In situ Detecting Lipids as Potential Biomarkers for the Diagnosis and Prognosis of Intrahepatic Cholangiocarcinoma

Jiayi Li; Qiao Chen; Lei Guo; Ji Li; Bao Jin; Xiangan Wu; Yue Shi; Haifeng Xu; Yongchang Zheng; Yingyi Wang; Shunda Du; Zhili Li; Xin Lu; Xinting Sang; Yilei Mao

doi:10.2147/CMAR.S357000

In situ Detecting Lipids as Potential Biomarkers for the Diagnosis and Prognosis of Intrahepatic Cholangiocarcinoma

Cancer Manag Res. 2022 Sep 26:14:2903-2912. doi: 10.2147/CMAR.S357000. eCollection 2022.

Authors

Jiayi Li^#^{1

2}, Qiao Chen^#^{1

3}, Lei Guo^#⁴, Ji Li⁵, Bao Jin¹, Xiangan Wu¹, Yue Shi¹, Haifeng Xu¹, Yongchang Zheng¹, Yingyi Wang⁶, Shunda Du¹, Zhili Li⁴, Xin Lu¹, Xinting Sang¹, Yilei Mao¹

Affiliations

¹ Department of Liver Surgery, Peking Union Medical College Hospital, Chinese Academy of Medical Sciences and Peking Union Medical College, Beijing, 100730, People's Republic of China.
² Department of Nuclear Medicine, Peking Union Medical College Hospital, Chinese Academy of Medical Sciences and Peking Union Medical College, Beijing, 100730, People's Republic of China.
³ Department of Plastic Surgery, Peking Union Medical College Hospital, Chinese Academy of Medical Sciences and Peking Union Medical College, Beijing, 100730, People's Republic of China.
⁴ Department of Biophysics and Structural Biology, Institute of Basic Medical Sciences, Chinese Academy of Medical Sciences and Peking Union Medical College, Beijing, 100005, People's Republic of China.
⁵ Department of Pathology, Peking Union Medical College Hospital, Chinese Academy of Medical Sciences and Peking Union Medical College, Beijing, 100730, People's Republic of China.
⁶ Department of Oncology, Peking Union Medical College Hospital, Chinese Academy of Medical Sciences and Peking Union Medical College, Beijing, 100730, People's Republic of China.

^# Contributed equally.

Abstract

Purpose: To quantitatively analyze lipid molecules in tumors and adjacent tissues of intrahepatic cholangiocarcinoma (ICC), to establish diagnostic model and to examine lipid changes with clinical classification.

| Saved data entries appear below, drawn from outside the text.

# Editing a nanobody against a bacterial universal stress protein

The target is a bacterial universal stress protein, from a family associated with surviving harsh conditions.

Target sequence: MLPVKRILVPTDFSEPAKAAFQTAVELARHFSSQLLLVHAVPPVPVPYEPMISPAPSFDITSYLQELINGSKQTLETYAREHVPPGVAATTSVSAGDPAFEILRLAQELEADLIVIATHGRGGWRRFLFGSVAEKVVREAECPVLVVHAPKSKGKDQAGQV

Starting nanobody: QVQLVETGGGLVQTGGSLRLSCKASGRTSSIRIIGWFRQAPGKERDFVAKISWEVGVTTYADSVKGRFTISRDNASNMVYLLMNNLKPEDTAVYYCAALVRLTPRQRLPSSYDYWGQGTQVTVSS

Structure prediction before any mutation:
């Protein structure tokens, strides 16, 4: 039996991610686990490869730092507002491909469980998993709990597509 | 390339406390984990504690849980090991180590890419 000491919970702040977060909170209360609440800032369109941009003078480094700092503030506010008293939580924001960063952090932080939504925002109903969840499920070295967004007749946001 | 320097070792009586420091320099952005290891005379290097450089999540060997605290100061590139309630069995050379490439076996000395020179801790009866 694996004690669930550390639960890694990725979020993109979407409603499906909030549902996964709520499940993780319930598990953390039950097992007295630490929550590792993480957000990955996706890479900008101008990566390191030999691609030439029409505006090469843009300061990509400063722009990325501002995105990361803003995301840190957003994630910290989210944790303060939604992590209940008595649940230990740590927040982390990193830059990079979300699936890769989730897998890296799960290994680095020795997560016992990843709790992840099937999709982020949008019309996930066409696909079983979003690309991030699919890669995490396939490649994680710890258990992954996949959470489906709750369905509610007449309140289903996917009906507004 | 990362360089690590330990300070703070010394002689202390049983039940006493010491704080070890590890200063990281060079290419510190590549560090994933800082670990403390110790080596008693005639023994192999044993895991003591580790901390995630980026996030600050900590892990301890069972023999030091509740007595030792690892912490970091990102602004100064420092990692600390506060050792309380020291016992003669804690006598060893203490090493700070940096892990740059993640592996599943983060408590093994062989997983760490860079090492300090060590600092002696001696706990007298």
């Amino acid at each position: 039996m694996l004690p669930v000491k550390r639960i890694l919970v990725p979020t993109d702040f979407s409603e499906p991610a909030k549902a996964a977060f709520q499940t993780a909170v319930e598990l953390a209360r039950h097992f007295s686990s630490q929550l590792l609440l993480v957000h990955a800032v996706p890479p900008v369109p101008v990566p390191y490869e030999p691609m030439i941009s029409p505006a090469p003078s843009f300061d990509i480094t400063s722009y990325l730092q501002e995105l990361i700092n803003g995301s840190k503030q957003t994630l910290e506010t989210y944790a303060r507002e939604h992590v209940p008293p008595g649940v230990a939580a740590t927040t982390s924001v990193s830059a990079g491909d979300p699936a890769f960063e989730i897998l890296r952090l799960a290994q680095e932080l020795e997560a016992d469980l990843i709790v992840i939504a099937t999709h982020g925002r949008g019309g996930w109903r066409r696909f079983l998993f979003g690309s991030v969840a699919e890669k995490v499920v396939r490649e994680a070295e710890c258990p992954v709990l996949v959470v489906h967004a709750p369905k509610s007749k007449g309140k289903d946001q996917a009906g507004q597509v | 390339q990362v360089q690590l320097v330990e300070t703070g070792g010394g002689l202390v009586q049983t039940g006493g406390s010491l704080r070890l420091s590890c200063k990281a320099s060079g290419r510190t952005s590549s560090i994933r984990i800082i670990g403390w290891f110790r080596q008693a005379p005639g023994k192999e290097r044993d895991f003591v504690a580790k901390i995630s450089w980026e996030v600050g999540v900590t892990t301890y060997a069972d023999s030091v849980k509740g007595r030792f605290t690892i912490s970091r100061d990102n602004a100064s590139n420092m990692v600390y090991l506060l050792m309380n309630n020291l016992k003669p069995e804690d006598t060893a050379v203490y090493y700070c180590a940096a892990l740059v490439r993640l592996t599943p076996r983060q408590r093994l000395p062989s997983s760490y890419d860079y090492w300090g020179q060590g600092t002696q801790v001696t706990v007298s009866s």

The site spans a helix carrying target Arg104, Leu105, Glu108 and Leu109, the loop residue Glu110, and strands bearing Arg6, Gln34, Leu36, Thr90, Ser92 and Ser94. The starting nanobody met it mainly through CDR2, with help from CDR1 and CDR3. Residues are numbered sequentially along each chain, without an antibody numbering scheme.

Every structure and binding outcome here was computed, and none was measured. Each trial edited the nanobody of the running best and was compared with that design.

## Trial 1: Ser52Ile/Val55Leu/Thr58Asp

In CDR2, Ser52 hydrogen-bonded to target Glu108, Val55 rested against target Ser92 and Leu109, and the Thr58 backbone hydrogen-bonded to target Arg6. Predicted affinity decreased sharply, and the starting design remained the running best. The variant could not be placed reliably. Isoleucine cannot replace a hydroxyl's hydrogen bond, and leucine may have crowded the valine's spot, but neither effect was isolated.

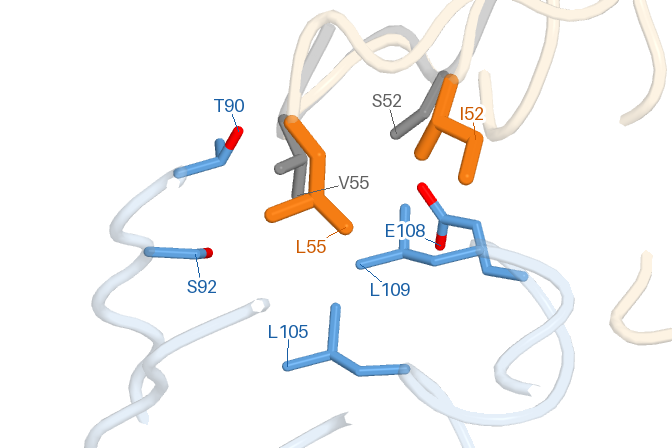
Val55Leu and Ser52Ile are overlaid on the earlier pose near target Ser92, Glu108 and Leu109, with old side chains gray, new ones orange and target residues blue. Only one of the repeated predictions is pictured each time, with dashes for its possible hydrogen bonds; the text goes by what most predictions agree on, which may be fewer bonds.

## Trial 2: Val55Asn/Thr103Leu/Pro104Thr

Patients and methods: We measured the quantity of 202 lipid molecules in 100 tumor observation points and 100 adjacent observation points of patients who were diagnosed with ICC. Principal component analysis (PCA) and orthogonal partial least squares-discriminant analysis (OPLS-DA) were handles, along with Student's t-test to identify specific metabolites. Prediction accuracy was validated in the validation set. Another logistic regression model was also established on the training set and validated on the validation set.

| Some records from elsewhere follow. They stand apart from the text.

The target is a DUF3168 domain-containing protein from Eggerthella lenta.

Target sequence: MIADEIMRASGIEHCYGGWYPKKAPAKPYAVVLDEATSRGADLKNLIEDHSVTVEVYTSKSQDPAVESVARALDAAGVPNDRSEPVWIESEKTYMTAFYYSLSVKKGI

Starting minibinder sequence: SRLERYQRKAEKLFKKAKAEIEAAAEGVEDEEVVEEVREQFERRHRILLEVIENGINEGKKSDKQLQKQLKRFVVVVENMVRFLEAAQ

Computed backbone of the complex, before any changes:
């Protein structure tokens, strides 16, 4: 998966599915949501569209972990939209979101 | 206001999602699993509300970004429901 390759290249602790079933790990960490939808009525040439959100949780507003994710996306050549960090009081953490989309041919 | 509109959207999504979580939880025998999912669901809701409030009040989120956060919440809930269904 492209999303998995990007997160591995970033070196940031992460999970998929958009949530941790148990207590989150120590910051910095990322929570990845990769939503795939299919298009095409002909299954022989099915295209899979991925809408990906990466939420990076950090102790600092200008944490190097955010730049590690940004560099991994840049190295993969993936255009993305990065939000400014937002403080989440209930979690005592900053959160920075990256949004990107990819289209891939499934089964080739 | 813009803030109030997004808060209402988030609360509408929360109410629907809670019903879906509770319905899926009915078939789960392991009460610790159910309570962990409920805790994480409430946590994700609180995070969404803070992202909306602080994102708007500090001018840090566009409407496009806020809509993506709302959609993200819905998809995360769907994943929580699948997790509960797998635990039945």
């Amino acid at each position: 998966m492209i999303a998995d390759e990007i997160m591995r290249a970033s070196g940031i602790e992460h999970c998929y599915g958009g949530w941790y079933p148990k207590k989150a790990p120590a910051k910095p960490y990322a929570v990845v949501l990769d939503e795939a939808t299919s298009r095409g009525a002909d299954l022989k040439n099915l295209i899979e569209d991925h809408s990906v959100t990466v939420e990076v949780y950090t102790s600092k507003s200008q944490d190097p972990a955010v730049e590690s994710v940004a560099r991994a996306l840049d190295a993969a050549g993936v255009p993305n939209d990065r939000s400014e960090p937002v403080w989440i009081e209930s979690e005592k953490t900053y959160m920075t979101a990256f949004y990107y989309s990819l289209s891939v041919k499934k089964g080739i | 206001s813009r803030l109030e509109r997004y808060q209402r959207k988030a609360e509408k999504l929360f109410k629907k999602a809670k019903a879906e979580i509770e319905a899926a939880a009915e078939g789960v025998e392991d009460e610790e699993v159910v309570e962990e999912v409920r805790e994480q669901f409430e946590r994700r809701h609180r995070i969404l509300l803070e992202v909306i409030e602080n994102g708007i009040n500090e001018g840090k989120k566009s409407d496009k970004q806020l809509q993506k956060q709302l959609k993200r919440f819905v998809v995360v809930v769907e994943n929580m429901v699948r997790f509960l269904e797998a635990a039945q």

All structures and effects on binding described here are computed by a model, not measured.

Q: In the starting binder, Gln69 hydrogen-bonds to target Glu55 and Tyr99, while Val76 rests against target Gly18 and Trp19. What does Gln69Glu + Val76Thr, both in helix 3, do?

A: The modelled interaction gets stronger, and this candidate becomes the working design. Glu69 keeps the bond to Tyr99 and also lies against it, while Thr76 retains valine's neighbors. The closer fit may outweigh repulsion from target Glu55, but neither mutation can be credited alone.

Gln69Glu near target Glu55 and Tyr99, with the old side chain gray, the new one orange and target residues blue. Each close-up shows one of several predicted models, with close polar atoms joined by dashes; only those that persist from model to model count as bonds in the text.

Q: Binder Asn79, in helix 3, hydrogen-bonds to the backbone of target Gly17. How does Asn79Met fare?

Results: Distinct separation was obtained from PCA and OPLS-DA model. Ten differentiating metabolites were identified using PCA, OPLA-DA and Lasso regression: [m/z 722.5130], [m/z 863.5655], [m/z 436.2834], [m/z 474.2626], [m/z 661.4813], [m/z 750.5443], [m/z 571.2889], [m/z 836.5420], [m/z 772.5862] and [m/z 478.2939]. Using logical regression, a diagnostic equation: y = 3.4*[m/z 436.2834] - 3.773*[m/z 474.2626] + 3.82*[m/z 661.4813] - 4.394*[m/z 863.5655] + 10.165 based on four metabolites successfully differentiated cancerous areas from adjacent normal areas. The AUROC of the model reached 0.993 (95% CI: 0.985-0.999) in the validation group. Compared with the adjacent non-tumor area, three characteristic metabolites FA (22:4), PA (P-18:0/0:0) and Glucosylceramide (d18:1/12:0) showed an increasing trend from stage I to stage II, while seven other metabolites LPA(16:0), PE(34:2), PE(36:4), PE(38:3), PE(40:6), PE(40:5) and LPE(16:0) showed a decreasing trend from stage I to stage II.

Conclusion: We successfully identified lipid molecules in differentiating tumor tissue and adjacent tissue of ICC, established a discrimination logistic model which could be used as a classifier to classify tumor and non-tumor regions based on analysis in tumor margins and provided information for biomarker changes in ICC, and proposed to related lipid changes with clinical classification.

Keywords: classification and diagnostic model; in situ lipids profiles; intrahepatic cholangiocarcinoma; mass spectrometry; metabolomics.